- **The data**
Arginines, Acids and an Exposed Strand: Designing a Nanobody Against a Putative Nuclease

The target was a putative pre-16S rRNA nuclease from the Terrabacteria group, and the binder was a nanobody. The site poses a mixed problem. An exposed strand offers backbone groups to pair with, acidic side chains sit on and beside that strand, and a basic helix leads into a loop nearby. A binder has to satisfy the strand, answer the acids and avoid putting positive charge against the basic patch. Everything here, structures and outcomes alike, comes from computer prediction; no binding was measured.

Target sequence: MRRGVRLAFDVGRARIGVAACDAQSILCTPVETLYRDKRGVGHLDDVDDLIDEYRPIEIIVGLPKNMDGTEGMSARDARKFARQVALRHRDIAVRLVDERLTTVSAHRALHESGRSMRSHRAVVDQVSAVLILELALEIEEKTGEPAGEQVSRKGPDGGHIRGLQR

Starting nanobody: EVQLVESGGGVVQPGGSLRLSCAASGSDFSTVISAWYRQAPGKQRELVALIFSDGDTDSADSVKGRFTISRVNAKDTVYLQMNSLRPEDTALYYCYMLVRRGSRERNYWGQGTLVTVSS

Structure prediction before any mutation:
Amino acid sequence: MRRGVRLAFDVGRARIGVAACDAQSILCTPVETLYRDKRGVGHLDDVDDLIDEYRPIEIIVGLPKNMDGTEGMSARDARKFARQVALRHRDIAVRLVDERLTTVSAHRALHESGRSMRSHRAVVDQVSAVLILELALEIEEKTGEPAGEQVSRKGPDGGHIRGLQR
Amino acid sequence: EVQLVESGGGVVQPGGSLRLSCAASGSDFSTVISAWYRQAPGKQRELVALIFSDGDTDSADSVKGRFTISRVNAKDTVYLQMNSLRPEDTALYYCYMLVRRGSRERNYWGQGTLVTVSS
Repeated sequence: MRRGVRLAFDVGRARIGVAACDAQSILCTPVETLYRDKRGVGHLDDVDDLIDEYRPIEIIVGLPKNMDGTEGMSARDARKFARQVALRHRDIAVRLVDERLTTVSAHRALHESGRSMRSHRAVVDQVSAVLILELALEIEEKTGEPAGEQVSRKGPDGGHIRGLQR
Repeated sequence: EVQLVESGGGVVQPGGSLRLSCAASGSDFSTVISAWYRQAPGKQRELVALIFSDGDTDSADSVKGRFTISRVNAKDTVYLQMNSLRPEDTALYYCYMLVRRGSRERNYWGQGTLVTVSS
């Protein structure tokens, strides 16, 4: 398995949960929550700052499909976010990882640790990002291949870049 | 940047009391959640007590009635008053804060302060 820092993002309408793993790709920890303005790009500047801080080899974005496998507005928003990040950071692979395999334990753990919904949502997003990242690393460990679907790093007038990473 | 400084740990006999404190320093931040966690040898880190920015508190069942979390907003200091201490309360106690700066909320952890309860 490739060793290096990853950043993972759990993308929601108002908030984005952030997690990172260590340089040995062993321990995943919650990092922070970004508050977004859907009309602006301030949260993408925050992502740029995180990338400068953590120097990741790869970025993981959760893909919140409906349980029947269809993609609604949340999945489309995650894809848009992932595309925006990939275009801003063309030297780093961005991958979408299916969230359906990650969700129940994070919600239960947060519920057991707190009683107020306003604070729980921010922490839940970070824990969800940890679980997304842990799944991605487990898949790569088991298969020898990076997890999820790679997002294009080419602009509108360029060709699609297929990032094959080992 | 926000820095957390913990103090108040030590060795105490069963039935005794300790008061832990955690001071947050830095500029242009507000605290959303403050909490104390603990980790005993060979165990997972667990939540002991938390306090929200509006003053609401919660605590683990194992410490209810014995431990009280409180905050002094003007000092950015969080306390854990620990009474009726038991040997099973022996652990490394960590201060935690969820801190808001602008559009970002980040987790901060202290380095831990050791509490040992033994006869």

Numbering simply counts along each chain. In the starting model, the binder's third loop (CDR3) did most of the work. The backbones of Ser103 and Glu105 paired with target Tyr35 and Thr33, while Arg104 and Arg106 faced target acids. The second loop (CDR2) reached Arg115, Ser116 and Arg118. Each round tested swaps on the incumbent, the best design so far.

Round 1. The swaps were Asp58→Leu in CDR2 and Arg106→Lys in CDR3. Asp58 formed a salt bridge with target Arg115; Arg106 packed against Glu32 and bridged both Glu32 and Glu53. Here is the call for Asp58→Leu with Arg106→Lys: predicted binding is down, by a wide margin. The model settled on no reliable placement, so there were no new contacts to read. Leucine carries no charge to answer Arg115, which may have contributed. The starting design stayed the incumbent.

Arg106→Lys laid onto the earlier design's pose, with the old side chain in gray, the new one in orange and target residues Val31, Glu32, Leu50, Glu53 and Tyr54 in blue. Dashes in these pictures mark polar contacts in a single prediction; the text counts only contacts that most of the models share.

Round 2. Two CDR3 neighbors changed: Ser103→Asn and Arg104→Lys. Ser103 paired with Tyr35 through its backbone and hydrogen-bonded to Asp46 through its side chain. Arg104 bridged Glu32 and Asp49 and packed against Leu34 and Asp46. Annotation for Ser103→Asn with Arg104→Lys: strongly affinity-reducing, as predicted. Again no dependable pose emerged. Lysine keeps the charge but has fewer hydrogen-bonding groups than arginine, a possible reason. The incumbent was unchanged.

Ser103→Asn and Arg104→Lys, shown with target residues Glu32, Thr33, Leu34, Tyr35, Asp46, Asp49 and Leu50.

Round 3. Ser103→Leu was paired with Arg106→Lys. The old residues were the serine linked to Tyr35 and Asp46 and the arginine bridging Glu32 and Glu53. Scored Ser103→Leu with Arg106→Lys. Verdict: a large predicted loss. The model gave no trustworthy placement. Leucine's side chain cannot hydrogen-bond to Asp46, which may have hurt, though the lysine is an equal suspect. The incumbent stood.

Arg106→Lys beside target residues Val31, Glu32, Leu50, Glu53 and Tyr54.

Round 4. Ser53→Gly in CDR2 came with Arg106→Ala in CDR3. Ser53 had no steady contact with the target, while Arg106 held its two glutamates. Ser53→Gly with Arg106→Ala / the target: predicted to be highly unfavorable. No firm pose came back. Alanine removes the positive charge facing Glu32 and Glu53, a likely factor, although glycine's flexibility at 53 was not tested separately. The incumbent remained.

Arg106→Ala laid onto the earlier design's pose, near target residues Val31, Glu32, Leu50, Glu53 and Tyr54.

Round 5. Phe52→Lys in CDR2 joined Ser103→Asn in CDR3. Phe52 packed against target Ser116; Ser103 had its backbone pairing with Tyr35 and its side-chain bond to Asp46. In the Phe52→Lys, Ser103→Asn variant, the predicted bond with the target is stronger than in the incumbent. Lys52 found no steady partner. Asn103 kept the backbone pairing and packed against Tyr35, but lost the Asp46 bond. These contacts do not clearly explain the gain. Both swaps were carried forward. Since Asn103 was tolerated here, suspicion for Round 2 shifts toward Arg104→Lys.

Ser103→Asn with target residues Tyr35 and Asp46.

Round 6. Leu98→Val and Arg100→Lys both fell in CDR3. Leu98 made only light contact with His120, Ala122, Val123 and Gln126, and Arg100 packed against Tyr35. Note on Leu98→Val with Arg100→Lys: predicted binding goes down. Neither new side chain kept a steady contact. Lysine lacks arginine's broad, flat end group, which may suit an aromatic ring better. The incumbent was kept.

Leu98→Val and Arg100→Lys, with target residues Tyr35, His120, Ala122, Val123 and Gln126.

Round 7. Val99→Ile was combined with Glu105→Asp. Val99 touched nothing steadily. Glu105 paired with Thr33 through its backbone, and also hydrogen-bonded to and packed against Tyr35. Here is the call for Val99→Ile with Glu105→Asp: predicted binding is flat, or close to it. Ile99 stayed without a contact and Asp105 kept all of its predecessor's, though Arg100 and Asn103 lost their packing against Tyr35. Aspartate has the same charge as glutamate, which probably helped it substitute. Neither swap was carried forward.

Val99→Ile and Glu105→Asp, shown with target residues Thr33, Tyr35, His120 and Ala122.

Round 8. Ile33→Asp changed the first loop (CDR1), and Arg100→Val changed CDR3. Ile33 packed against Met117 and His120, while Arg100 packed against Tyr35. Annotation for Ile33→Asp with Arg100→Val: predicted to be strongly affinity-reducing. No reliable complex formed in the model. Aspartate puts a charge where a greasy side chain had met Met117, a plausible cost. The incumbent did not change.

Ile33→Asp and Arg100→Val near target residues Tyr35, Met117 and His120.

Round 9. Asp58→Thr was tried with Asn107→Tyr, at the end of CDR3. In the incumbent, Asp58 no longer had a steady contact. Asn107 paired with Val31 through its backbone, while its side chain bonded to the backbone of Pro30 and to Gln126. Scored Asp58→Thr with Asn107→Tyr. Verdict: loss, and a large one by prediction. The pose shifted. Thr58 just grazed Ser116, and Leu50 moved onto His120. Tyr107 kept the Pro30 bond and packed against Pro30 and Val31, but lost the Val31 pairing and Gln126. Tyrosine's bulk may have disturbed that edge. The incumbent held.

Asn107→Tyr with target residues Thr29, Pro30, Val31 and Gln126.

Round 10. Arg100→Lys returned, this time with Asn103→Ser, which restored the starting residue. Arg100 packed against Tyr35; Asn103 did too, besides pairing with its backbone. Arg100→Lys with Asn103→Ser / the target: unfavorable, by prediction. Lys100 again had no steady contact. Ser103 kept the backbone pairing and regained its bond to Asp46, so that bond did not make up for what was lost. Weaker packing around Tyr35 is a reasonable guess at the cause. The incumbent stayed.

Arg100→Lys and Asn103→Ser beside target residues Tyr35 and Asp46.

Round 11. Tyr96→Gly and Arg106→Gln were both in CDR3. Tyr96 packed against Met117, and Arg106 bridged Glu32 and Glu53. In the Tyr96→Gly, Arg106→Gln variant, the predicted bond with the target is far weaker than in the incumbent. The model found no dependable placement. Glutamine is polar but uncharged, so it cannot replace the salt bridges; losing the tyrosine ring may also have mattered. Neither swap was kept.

- **Exercise objective**
Your answer should hold every line of the entries that contains the string "only".

- **Exercise solution**
Arg106→Lys laid onto the earlier design's pose, with the old side chain in gray, the new one in orange and target residues Val31, Glu32, Leu50, Glu53 and Tyr54 in blue. Dashes in these pictures mark polar contacts in a single prediction; the text counts only contacts that most of the models share.
Round 6. Leu98→Val and Arg100→Lys both fell in CDR3. Leu98 made only light contact with His120, Ala122, Val123 and Gln126, and Arg100 packed against Tyr35. Note on Leu98→Val with Arg100→Lys: predicted binding goes down. Neither new side chain kept a steady contact. Lysine lacks arginine's broad, flat end group, which may suit an aromatic ring better. The incumbent was kept.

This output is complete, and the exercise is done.